*About this task*: Some lines of these records may hold the word "along"; state how many, using only the number.

Start of Data records

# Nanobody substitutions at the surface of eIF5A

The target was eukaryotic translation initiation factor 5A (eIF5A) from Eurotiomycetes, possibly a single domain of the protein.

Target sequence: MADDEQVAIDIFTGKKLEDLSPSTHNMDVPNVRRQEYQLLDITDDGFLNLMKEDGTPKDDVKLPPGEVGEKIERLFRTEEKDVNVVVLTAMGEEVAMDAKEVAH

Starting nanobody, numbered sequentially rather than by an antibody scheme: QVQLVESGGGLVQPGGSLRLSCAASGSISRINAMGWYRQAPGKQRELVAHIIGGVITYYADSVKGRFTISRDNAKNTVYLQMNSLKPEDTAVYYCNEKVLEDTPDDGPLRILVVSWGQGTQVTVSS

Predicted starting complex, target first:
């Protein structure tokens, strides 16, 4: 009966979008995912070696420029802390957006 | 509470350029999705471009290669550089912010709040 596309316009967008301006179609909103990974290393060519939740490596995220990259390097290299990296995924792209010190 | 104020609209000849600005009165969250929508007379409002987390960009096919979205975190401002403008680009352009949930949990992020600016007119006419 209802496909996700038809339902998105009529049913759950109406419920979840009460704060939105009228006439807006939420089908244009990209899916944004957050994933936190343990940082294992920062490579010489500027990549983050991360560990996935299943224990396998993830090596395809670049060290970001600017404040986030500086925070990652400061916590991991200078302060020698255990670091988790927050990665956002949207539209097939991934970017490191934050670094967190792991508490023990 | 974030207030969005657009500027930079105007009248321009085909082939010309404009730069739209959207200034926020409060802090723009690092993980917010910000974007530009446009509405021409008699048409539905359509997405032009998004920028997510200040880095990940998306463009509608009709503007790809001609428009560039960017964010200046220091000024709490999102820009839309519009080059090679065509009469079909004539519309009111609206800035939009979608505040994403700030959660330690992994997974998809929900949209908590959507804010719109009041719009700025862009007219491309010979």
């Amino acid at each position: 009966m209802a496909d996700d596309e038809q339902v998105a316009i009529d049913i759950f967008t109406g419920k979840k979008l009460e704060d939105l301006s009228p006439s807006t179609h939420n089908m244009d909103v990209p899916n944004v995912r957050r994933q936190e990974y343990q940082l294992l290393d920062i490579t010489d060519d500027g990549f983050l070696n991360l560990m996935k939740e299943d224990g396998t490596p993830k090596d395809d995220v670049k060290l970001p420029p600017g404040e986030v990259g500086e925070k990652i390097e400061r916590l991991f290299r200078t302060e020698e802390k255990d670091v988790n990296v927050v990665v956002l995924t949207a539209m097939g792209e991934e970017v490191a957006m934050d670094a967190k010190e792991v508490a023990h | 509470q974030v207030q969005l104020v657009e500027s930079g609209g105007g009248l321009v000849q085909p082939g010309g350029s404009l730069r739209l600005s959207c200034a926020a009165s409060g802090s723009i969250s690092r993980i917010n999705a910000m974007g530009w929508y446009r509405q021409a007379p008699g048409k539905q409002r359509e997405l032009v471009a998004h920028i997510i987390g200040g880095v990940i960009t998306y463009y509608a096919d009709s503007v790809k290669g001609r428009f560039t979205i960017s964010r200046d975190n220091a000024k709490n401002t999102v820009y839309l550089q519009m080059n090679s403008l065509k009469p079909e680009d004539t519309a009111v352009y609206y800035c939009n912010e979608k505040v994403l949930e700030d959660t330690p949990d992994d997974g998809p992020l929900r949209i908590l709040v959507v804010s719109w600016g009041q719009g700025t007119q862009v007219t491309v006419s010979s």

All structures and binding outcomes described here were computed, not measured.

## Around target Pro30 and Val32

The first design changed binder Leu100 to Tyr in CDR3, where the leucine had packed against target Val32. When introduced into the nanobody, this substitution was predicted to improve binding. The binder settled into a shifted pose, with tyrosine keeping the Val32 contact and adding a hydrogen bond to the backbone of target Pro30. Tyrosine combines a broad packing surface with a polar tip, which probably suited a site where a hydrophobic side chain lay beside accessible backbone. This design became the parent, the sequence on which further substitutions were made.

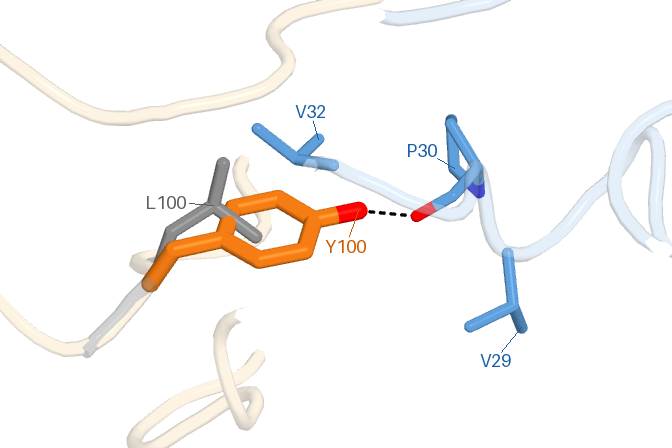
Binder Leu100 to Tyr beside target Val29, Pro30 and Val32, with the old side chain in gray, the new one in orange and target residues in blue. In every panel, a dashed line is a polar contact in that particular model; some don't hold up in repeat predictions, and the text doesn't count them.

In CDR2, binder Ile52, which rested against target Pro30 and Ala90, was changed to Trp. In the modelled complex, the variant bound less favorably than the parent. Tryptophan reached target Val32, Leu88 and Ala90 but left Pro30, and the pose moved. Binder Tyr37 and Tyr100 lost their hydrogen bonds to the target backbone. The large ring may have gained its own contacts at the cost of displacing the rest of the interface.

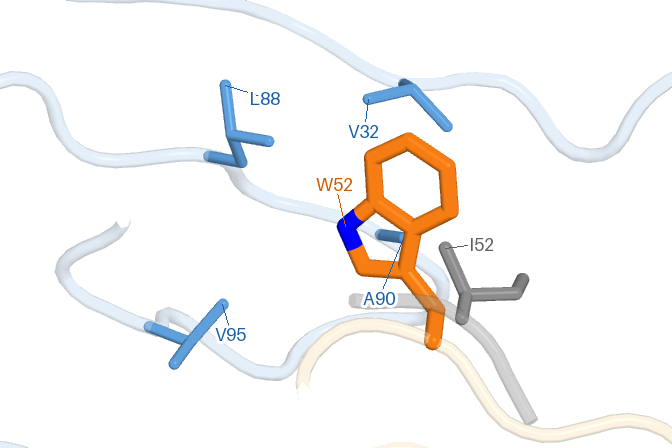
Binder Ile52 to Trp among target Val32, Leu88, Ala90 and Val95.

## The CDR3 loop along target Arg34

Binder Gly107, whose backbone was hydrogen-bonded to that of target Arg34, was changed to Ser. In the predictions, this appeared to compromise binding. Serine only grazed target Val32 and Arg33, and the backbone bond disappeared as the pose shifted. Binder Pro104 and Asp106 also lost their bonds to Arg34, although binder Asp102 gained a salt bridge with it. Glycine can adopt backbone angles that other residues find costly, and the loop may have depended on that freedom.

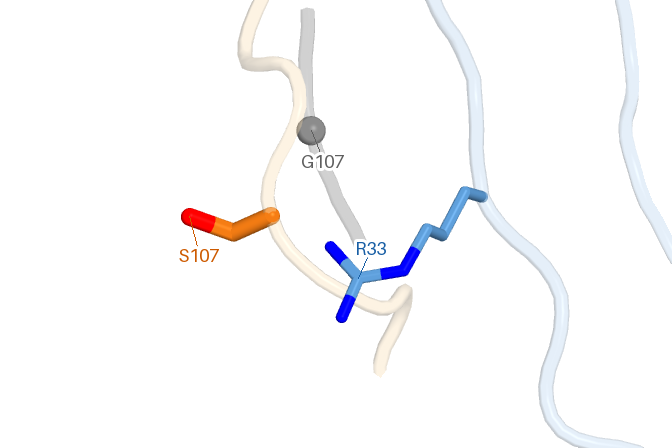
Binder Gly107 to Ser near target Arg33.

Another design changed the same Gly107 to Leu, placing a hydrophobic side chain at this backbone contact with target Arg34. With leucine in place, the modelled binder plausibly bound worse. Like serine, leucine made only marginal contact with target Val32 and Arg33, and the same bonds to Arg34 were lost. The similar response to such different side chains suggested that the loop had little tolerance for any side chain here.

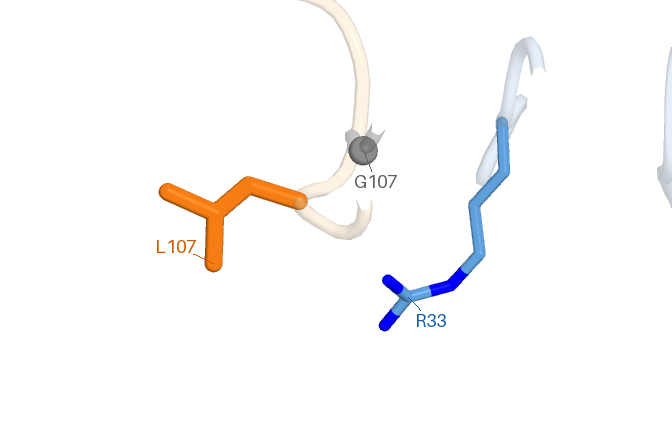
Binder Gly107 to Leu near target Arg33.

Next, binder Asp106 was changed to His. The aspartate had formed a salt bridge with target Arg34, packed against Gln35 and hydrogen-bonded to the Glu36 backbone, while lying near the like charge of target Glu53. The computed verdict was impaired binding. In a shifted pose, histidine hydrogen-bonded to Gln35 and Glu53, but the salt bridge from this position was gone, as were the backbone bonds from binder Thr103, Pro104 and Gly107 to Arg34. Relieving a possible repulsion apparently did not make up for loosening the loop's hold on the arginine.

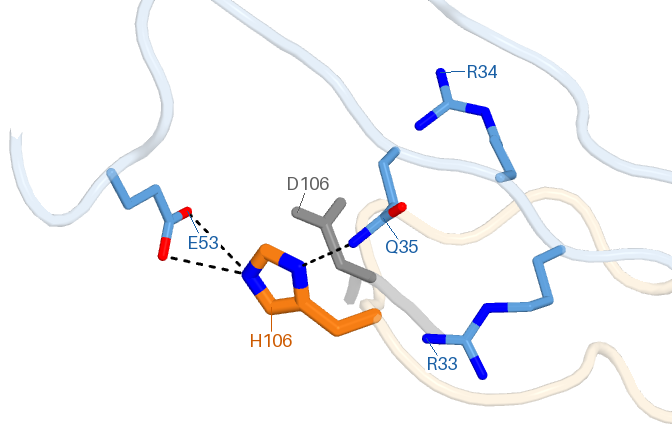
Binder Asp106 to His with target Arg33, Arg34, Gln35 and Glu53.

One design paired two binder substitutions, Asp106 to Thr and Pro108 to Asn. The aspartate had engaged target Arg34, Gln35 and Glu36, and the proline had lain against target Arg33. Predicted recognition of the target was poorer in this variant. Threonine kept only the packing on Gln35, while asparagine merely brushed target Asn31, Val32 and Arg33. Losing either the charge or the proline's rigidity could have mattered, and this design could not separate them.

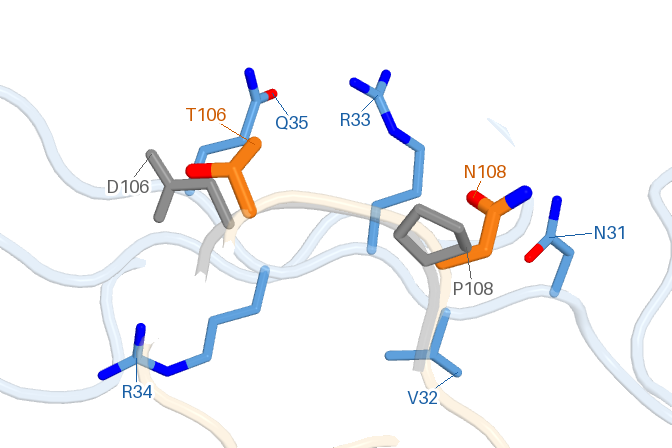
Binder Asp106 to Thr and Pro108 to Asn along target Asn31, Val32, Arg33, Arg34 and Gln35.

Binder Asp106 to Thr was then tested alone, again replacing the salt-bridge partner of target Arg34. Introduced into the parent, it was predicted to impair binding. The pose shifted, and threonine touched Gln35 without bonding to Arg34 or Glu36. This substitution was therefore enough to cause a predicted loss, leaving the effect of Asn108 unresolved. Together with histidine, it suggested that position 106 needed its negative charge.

End of Data records

*Solution to the problem*: 2